For this exercise, repeat exactly the lines below starting at the line holding "Leu58 to Glu with" and ending at the line holding "## Candidate 7", both included, with no extra lines and no pictures.

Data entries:

[Start of Attachment]

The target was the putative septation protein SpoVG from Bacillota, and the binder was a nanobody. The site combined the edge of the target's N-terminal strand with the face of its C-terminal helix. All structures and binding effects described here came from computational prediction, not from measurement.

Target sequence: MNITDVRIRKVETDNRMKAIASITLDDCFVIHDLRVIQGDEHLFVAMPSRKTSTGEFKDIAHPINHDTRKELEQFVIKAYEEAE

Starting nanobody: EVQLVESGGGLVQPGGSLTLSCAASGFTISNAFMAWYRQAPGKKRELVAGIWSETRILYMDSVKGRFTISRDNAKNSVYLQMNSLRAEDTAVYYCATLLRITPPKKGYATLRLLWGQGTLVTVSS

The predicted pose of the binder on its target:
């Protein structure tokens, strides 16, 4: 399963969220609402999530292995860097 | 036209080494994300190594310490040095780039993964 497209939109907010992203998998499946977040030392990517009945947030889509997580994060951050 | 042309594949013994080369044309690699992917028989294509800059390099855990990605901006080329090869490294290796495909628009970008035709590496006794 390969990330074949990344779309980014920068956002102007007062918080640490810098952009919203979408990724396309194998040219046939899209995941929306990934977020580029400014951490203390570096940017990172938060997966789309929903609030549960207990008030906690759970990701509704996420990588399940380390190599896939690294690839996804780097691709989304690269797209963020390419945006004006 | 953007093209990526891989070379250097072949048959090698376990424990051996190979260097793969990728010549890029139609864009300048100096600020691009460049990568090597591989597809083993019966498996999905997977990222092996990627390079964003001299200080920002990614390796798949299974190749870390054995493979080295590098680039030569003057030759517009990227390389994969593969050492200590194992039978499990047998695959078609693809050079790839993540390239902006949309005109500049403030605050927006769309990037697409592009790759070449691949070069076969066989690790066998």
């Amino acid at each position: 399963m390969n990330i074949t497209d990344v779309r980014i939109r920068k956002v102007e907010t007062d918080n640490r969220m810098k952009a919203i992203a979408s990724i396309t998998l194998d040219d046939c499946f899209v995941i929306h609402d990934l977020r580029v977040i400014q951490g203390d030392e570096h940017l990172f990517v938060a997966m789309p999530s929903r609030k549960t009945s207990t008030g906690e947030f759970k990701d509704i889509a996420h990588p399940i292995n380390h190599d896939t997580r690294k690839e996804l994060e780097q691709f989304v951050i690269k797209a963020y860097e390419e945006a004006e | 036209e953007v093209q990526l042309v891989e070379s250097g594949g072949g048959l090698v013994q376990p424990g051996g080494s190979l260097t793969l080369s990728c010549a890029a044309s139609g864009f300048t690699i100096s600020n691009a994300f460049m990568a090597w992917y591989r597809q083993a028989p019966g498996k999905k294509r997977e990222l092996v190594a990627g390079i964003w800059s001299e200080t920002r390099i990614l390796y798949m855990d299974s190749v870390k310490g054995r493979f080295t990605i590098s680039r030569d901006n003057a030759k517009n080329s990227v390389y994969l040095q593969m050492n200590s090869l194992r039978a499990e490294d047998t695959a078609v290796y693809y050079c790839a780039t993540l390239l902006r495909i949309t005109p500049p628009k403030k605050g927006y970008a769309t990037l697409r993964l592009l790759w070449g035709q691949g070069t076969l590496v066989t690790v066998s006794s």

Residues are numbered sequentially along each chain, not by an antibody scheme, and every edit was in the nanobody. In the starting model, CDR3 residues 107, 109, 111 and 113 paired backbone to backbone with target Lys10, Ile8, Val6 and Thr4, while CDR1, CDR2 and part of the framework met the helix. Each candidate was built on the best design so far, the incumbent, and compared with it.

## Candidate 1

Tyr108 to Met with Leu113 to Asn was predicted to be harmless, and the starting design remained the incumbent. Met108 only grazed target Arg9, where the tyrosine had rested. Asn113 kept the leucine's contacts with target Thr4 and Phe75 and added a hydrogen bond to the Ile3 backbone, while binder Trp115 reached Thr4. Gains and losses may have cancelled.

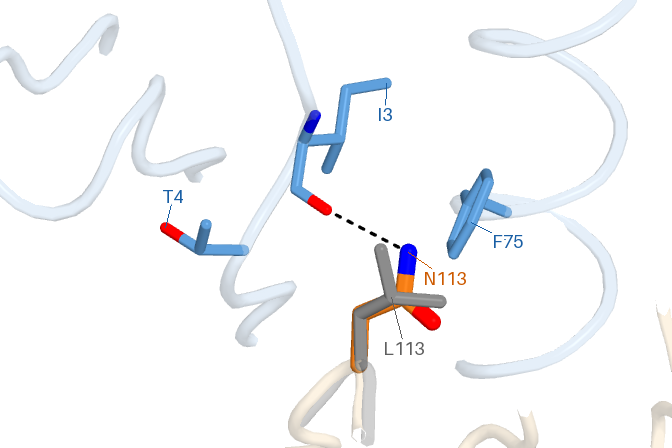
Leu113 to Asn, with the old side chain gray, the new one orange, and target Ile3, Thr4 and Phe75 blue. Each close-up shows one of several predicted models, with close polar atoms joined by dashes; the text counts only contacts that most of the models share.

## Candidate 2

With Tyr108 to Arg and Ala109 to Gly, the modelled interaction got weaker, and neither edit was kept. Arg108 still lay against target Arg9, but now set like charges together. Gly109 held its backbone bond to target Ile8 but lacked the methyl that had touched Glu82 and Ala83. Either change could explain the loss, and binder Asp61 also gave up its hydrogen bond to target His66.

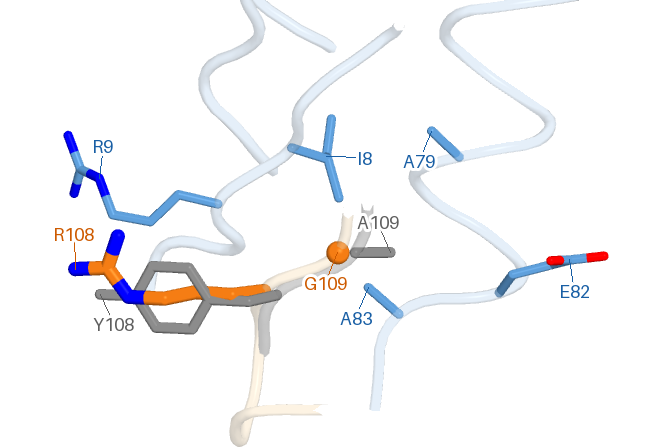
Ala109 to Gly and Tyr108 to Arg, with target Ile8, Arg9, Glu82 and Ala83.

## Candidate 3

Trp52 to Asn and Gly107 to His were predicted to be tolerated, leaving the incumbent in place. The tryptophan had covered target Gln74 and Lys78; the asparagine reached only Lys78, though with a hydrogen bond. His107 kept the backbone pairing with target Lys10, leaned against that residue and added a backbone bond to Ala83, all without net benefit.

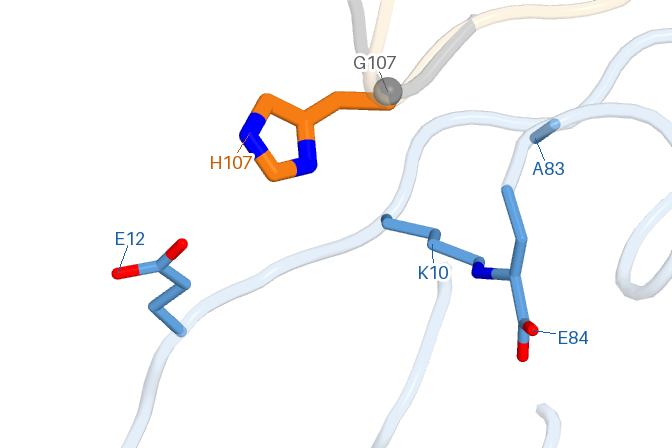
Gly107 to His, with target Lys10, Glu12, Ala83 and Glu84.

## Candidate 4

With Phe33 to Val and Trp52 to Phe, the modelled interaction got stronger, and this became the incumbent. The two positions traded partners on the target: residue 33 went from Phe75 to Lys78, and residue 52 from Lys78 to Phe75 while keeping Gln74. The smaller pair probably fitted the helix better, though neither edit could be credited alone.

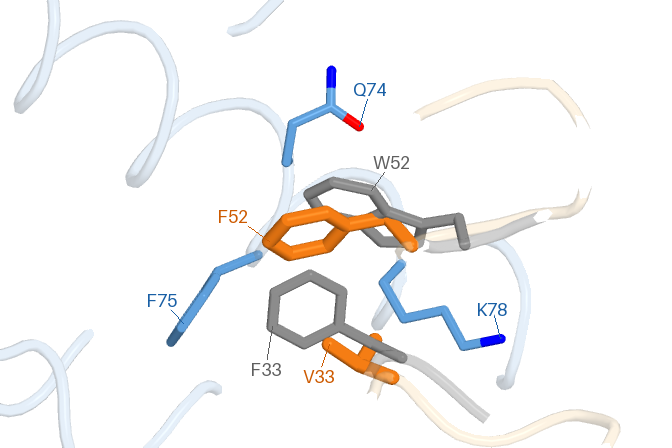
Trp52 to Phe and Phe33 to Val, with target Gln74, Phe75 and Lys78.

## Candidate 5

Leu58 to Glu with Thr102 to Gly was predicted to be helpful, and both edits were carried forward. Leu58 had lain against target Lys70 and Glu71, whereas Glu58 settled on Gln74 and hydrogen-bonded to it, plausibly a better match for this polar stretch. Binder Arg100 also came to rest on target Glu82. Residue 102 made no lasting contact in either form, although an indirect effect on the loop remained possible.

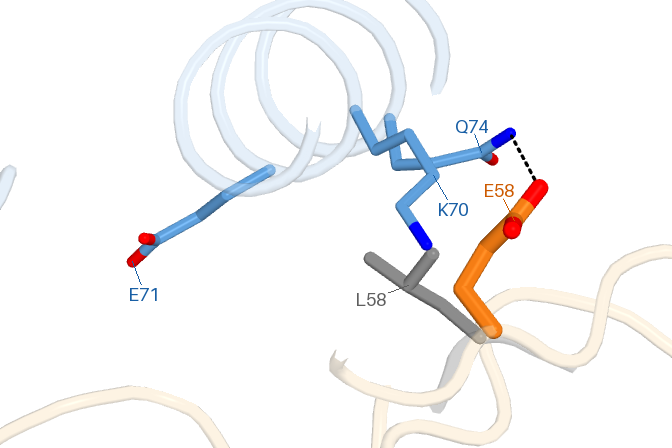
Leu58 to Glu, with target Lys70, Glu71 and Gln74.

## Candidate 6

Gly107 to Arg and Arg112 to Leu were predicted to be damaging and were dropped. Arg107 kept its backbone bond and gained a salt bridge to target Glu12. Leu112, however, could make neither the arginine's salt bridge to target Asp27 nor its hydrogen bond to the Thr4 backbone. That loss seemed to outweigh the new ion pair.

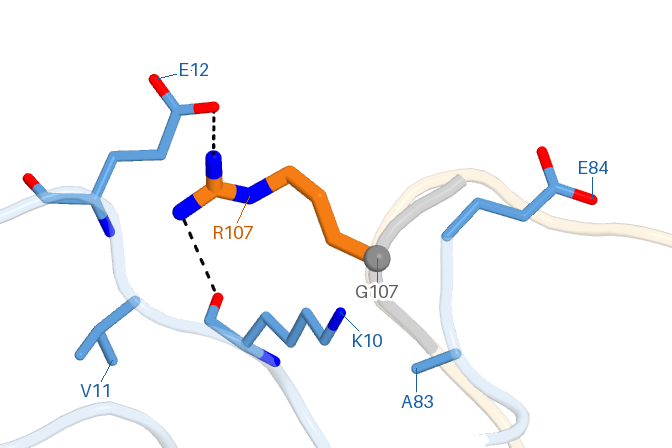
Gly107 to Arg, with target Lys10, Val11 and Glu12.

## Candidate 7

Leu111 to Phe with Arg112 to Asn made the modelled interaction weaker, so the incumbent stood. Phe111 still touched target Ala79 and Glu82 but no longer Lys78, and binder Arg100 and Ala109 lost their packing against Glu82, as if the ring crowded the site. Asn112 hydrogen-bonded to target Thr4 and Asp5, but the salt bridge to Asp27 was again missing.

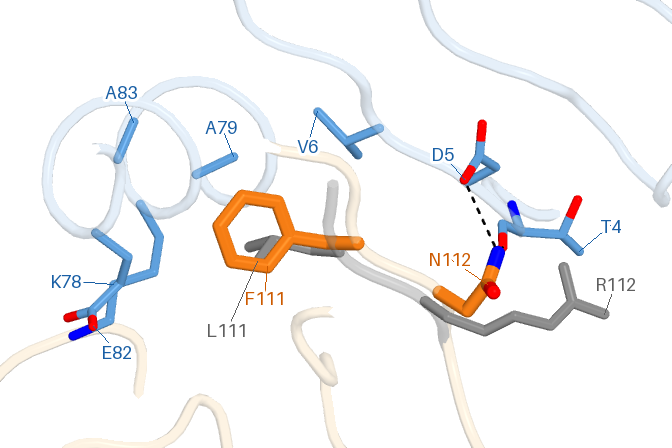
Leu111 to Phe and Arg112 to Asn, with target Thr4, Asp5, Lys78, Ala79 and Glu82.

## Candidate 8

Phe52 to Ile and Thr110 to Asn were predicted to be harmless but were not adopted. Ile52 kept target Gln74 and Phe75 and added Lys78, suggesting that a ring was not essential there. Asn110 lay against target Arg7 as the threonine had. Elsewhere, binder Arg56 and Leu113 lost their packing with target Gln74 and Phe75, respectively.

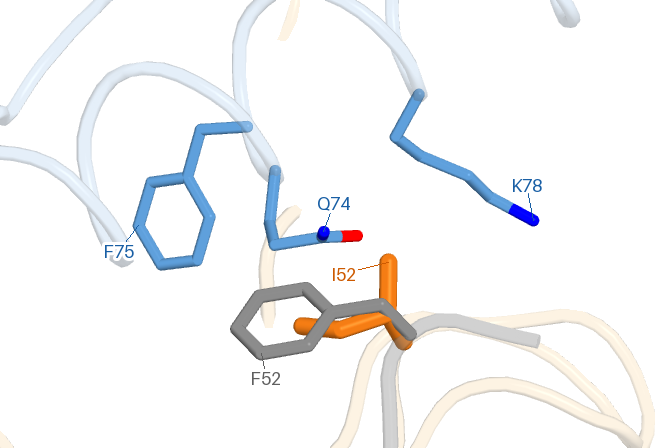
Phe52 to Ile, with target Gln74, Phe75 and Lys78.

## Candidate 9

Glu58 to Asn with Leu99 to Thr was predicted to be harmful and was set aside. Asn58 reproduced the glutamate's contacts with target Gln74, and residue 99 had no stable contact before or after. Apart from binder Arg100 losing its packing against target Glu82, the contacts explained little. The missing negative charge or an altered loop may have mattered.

[End of Attachment]

> **SOLUTION TO THIS EXERCISE**
Leu58 to Glu with Thr102 to Gly was predicted to be helpful, and both edits were carried forward. Leu58 had lain against target Lys70 and Glu71, whereas Glu58 settled on Gln74 and hydrogen-bonded to it, plausibly a better match for this polar stretch. Binder Arg100 also came to rest on target Glu82. Residue 102 made no lasting contact in either form, although an indirect effect on the loop remained possible.

Leu58 to Glu, with target Lys70, Glu71 and Gln74.

## Candidate 6

Gly107 to Arg and Arg112 to Leu were predicted to be damaging and were dropped. Arg107 kept its backbone bond and gained a salt bridge to target Glu12. Leu112, however, could make neither the arginine's salt bridge to target Asp27 nor its hydrogen bond to the Thr4 backbone. That loss seemed to outweigh the new ion pair.

Gly107 to Arg, with target Lys10, Val11 and Glu12.

## Candidate 7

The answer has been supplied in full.